European joint clinical assessments of drugs

Regina Skavron, Head of the Methodology and Coordination of European HTA Division at IQWiG, notes: " Since the beginning of 2025, EU countries have been working more closely together to assess new drugs in the EU-HTA process. The aim is to provide member states with a scientific assessment of the available evidence to inform decisions in their healthcare systems."

EU-HTA is gradually being introduced throughout Europe and forms the core of European HTA activities. In January 2025, the assessment of oncology drugs and advanced therapy medicinal products (ATMPs) was launched. These include gene therapies, for example.

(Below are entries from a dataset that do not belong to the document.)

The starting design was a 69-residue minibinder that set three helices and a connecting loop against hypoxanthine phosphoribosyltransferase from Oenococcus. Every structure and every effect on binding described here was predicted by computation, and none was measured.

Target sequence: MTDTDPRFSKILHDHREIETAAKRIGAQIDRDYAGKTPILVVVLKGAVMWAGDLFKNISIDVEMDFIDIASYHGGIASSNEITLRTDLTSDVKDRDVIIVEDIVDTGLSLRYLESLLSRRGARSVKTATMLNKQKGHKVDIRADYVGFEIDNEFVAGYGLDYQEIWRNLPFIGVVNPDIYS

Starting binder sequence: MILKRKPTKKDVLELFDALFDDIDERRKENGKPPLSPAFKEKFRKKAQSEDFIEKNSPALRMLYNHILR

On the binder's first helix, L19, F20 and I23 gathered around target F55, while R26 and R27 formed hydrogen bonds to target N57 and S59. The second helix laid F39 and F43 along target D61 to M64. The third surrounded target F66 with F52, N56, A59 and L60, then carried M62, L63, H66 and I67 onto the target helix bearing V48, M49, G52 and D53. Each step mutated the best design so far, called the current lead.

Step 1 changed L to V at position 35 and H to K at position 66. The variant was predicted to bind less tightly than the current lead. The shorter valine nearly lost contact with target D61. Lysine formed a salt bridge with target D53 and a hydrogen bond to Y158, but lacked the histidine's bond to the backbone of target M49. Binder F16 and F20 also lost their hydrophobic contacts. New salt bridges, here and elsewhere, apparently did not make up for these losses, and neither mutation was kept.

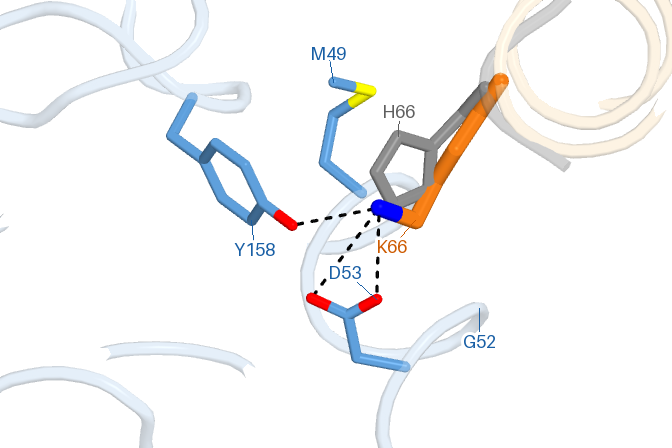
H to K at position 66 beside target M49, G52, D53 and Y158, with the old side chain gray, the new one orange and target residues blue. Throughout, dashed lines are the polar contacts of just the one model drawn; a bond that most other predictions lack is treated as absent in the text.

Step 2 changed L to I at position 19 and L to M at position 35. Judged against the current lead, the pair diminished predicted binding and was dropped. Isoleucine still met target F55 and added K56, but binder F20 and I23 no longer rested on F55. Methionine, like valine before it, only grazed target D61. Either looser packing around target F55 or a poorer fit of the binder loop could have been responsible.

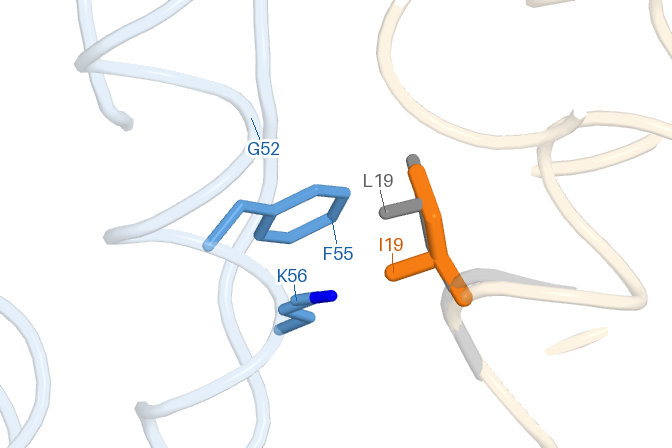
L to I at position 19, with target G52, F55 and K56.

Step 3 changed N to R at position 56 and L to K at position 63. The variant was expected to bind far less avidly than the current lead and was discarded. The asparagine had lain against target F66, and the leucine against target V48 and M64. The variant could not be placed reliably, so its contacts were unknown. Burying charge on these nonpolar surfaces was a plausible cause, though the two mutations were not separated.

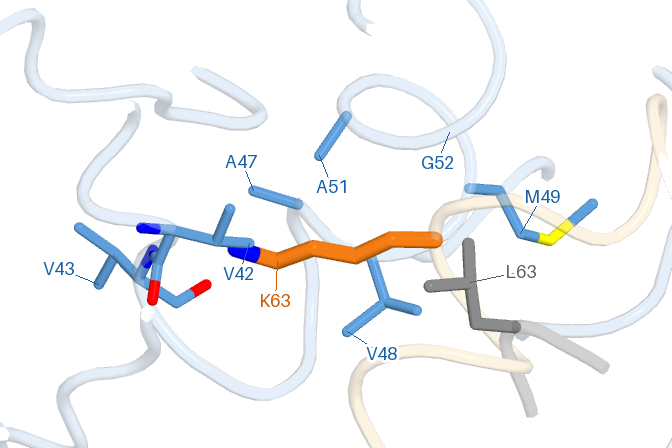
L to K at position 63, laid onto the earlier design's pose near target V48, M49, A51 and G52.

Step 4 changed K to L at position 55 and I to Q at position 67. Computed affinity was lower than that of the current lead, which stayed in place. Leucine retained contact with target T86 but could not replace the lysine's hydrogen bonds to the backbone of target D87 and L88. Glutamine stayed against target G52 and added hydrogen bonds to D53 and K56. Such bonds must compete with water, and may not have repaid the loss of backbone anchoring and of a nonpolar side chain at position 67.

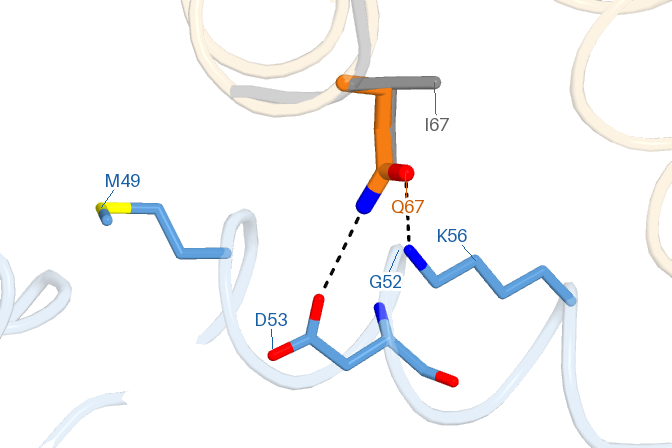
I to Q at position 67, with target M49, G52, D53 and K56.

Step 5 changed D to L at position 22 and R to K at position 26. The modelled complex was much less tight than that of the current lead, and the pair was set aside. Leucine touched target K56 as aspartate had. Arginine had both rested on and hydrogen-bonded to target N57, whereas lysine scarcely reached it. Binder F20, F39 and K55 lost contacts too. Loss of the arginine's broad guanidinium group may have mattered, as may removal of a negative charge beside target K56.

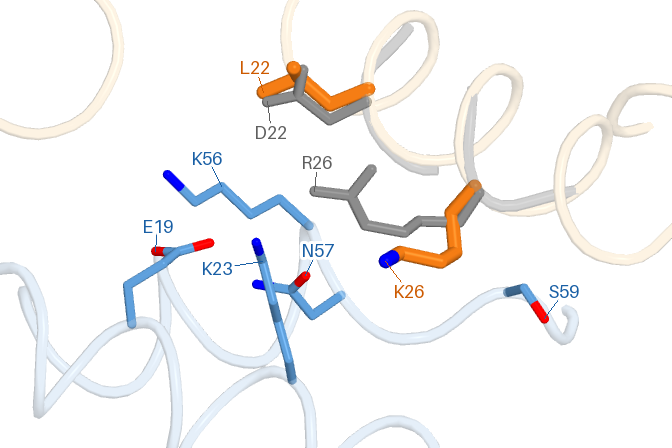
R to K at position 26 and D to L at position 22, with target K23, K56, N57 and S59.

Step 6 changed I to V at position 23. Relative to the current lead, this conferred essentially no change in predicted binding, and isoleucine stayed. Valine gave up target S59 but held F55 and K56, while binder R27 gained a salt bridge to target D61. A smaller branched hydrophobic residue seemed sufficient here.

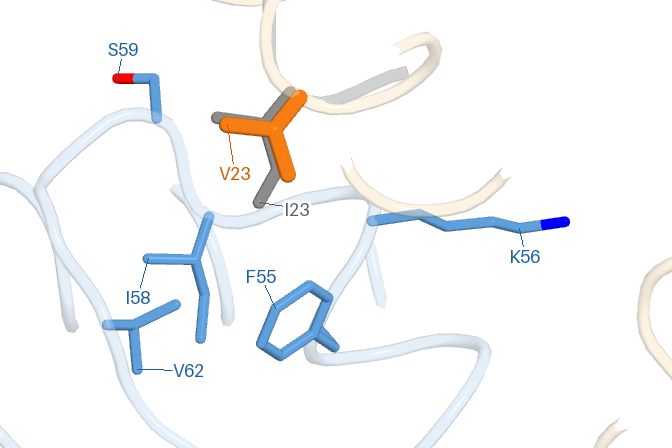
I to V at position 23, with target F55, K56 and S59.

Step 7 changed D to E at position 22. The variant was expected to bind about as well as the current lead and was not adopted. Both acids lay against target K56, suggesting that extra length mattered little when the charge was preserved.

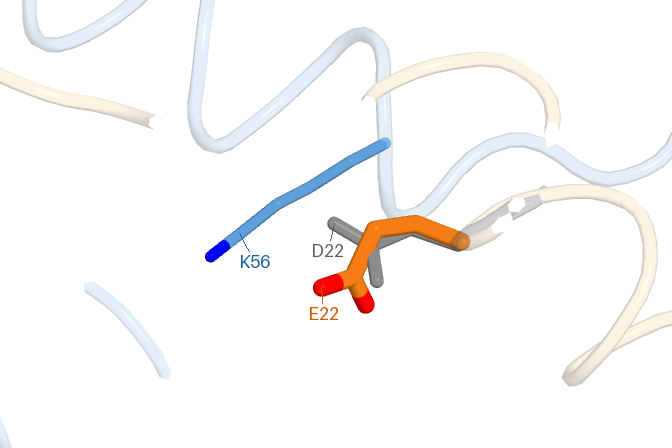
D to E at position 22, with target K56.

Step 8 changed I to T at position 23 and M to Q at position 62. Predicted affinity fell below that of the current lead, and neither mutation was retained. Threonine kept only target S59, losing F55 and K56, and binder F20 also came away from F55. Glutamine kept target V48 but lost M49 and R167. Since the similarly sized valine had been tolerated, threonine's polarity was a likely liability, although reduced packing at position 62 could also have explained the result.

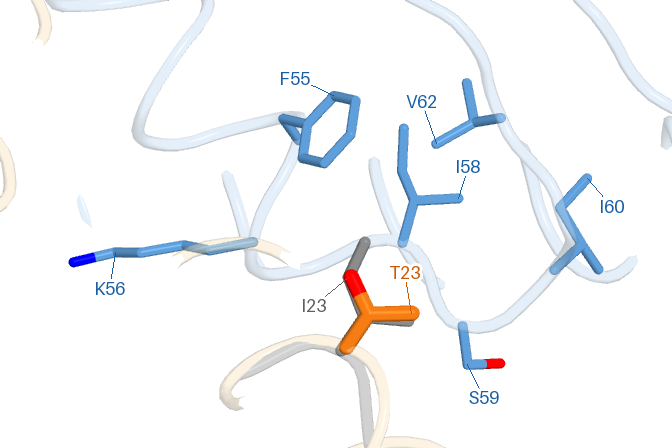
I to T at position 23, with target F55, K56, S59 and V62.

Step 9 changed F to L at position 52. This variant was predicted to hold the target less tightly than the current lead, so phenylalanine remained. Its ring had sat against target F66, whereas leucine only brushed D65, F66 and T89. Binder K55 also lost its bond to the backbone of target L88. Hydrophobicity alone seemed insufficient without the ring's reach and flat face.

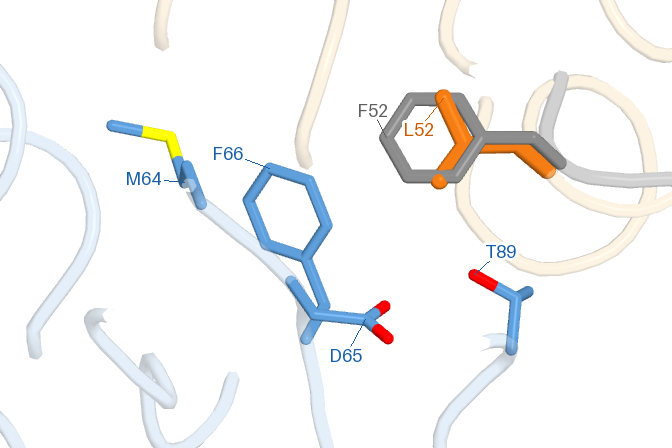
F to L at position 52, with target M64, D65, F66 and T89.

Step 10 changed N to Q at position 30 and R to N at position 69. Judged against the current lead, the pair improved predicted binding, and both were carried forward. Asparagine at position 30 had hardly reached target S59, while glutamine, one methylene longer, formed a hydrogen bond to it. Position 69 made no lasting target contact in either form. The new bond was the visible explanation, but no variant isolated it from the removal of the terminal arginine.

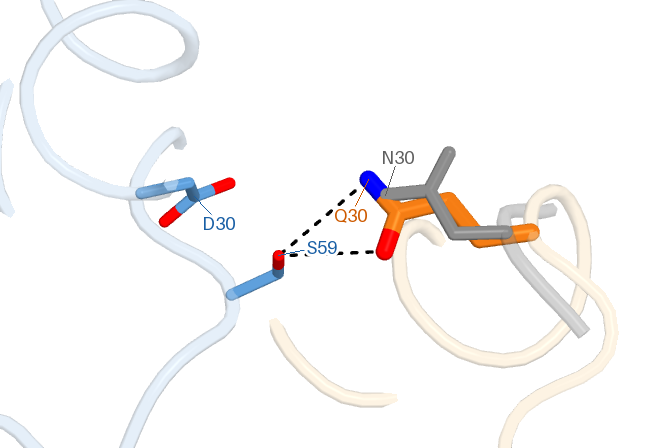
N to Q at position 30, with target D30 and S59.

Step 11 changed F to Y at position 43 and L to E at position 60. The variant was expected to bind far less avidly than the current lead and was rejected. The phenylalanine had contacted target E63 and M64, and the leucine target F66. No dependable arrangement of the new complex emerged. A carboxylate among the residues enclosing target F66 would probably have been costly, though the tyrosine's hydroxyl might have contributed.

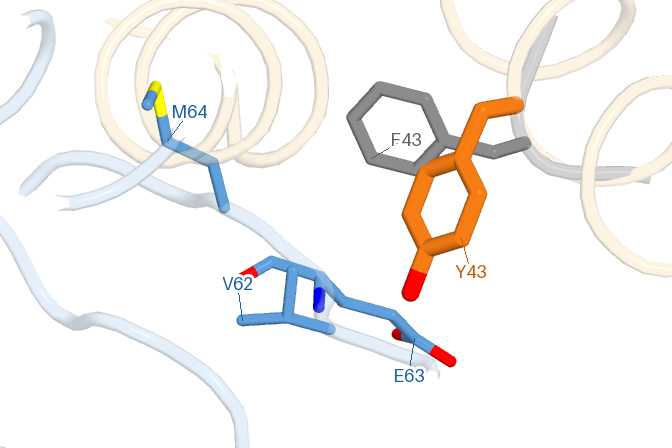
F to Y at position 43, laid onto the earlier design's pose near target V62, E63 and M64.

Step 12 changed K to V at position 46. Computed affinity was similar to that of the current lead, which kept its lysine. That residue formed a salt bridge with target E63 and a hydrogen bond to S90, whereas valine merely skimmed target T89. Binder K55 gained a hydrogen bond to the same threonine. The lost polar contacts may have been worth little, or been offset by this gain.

In 2028, drugs for rare diseases (orphan drugs) will follow, and from 2030 onwards, all newly approved drugs will undergo a joint assessment at the European level. From 2026 onwards, it is also planned that the assessments will include selected high-risk medical devices.

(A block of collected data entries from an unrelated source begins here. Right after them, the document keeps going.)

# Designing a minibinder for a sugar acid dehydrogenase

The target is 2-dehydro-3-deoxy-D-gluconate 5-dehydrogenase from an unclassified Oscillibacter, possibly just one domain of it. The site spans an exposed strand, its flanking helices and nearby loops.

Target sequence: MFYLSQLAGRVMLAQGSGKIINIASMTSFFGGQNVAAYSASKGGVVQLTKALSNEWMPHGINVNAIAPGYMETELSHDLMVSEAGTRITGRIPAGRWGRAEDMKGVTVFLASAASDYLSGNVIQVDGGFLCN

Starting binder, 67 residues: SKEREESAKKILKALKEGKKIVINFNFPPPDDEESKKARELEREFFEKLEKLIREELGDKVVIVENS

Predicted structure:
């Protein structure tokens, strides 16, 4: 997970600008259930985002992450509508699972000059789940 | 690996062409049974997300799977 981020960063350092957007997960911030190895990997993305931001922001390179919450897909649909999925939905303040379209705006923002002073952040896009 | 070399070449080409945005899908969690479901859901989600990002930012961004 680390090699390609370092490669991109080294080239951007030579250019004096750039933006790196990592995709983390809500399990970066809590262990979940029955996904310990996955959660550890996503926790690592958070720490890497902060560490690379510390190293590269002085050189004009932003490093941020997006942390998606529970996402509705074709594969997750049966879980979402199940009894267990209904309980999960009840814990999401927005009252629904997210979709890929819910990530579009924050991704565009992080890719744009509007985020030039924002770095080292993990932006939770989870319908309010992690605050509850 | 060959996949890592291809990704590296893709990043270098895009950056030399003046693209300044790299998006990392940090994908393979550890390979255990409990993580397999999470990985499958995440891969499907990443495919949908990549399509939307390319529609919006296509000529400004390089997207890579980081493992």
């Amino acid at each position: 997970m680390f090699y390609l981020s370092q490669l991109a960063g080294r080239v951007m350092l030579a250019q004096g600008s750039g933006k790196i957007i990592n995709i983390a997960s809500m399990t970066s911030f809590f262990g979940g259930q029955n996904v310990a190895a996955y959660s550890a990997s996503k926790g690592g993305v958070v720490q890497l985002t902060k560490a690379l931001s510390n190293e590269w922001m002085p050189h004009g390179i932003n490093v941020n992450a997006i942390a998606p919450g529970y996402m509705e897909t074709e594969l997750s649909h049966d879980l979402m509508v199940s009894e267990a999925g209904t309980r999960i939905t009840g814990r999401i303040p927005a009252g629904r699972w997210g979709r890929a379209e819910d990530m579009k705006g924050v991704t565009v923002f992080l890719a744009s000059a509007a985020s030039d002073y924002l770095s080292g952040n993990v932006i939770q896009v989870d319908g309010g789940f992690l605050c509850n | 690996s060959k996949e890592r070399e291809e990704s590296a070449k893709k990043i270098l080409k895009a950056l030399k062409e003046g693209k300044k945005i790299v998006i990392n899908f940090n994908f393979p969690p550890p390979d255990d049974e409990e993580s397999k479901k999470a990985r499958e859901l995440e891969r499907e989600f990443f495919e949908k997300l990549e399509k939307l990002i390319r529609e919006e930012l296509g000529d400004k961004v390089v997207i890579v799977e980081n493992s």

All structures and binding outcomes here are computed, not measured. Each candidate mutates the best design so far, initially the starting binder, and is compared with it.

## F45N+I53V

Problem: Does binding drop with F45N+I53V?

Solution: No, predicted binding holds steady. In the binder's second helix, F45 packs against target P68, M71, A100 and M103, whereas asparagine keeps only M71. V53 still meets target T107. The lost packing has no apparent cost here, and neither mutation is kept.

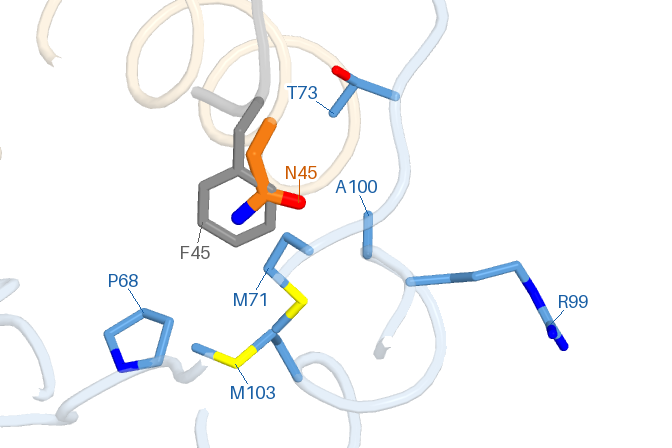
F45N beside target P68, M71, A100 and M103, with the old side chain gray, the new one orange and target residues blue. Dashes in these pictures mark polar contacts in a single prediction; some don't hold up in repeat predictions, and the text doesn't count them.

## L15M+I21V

In each assessment, two HTA agencies from different countries act as assessor and co-assessor, respectively. This collaboration involves finalizing the assessment scope defined by the EU member states and assessing the supporting evidence. The assessment scope is also referred to as PICO - PICO stands for population, intervention, comparator (i.e. comparator therapy) and outcome (i.e. health-related outcomes). As PICO reflects a specific question in a particular member state, it is possible that different states will have different questions. The subject is always the comparison of the new drug with the local standard of care.

JCAs are intended to inform and underpin national decisions, not replace them. They only describe the available evidence. Classification of the results is the responsibility of the national institutions. In Germany, for example, an additional assessment known as a benefit assessment (“Nutzenbewertung”) is conducted as part of the early benefit assessment procedure, which is based on the Act on the Reform of the Market for Medicinal Products (AMNOG). This includes a decision on added benefit by the Federal Joint Committee (G-BA), the highest decision-making body in the German healthcare system.